We treat rainwater like an outlaw. We capture it and run it out of town.
“We treat rainwater like an outlaw,” Famiglietti said. “We capture it and run it out of town.”
Famiglietti said that the Sustainable Groundwater Management Act that was passed into law last year has the potential to be revolutionary. It will carve up the state into a number of groundwater sustainability agencies that will be tasked to come up with a sustainability plan in the next five years.
Christian-Smith said she would like to see a public goods charge for water like there is with electricity, creating a slight increase in water rates that would fund research and innovation for the sector.
The final panel, moderated by Reiss, featured Schwarzenegger; University Professor Kevin Starr; Lester Snow, executive director of the California Water Foundation; and Susan Kennedy, president of Advanced Microgrid Solutions and former chief of staff for Gov. Schwarzenegger.
‘Mickey Mouse money’
Kennedy named the development of infrastructure as the most important single aspect for California’s water future. A $7 billion Water Bond was approved by voters last year for infrastructure improvement, but it’s a total Schwarzenegger called “Mickey Mouse money” compared to the changes that are needed. He lamented that, unlike in the private sector, it’s difficult to get government officials in California to think big.
“How do you expect the citizens or voters of California to follow when the leadership has ADD?” Kennedy asked. “The political leadership of California chases problems like 5-year-olds on a soccer field.”

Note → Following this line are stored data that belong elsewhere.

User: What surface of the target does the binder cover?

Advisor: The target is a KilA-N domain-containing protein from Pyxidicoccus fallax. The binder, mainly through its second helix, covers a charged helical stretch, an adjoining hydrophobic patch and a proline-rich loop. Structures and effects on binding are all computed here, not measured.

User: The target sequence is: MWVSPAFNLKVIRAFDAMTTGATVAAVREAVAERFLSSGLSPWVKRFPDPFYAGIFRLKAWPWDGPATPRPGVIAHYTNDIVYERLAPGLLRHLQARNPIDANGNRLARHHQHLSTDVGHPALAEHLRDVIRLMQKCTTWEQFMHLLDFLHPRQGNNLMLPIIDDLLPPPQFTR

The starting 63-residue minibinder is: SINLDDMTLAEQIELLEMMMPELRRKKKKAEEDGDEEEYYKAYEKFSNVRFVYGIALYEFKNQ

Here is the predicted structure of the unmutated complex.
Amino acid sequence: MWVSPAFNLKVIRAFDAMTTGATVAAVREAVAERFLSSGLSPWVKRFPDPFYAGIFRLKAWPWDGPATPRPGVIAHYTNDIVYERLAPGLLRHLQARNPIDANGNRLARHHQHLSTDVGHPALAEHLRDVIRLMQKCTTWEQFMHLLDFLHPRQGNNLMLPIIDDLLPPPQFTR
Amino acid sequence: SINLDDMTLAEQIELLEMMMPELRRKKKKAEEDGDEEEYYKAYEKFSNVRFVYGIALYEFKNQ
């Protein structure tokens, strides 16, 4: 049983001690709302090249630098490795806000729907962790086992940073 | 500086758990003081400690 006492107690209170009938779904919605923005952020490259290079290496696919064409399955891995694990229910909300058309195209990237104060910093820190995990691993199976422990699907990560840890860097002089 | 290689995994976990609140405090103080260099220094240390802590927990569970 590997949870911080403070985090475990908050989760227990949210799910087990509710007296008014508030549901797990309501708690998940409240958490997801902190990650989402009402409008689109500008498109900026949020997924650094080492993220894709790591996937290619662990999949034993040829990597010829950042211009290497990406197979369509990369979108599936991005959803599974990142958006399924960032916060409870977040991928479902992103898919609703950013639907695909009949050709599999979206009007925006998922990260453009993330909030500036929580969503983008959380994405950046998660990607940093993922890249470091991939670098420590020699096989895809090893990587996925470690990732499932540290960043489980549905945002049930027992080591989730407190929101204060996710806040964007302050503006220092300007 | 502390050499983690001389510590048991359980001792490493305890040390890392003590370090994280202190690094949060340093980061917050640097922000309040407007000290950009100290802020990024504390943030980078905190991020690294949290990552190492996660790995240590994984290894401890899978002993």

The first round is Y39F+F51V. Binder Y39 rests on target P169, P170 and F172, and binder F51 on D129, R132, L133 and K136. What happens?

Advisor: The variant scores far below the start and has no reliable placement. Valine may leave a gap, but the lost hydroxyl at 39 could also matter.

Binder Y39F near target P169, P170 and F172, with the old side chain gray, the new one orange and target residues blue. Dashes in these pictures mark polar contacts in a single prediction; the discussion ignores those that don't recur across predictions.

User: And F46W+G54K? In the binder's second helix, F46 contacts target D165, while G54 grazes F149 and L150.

Starr indicated that part of the problem is term limits that don’t allow elected officials to build up expertise in an area.
Kennedy suggested taking a look back at California’s energy crisis of 15 years ago for examples on how to get the message across for sustainable change.
“Californians are very good with conservation,” Schwarzenegger said in his conclusion. “California is 40-percent more energy efficient than the rest of the U.S. That shows how great Californians are and what great team players Californians are if you ask for their help and include them. I think people will get the message that they have to cut back on water.”
The USC Schwarzenegger Institute gives students a prominent place at its events. This discussion was attended by 20 students from USC Price Adjunct Associate Professor Todd Gish’s course on sustainable communities.
“This forum was a nice reinforcement that what we’ve covered in class actually matters,” said Austin Tutorow, a sophomore in Gish’s class majoring in public policy. “Hearing from the panelists, with the research they’ve done, was hugely important for us students who will someday make decisions on what we can do to change what is frankly a crisis in California.”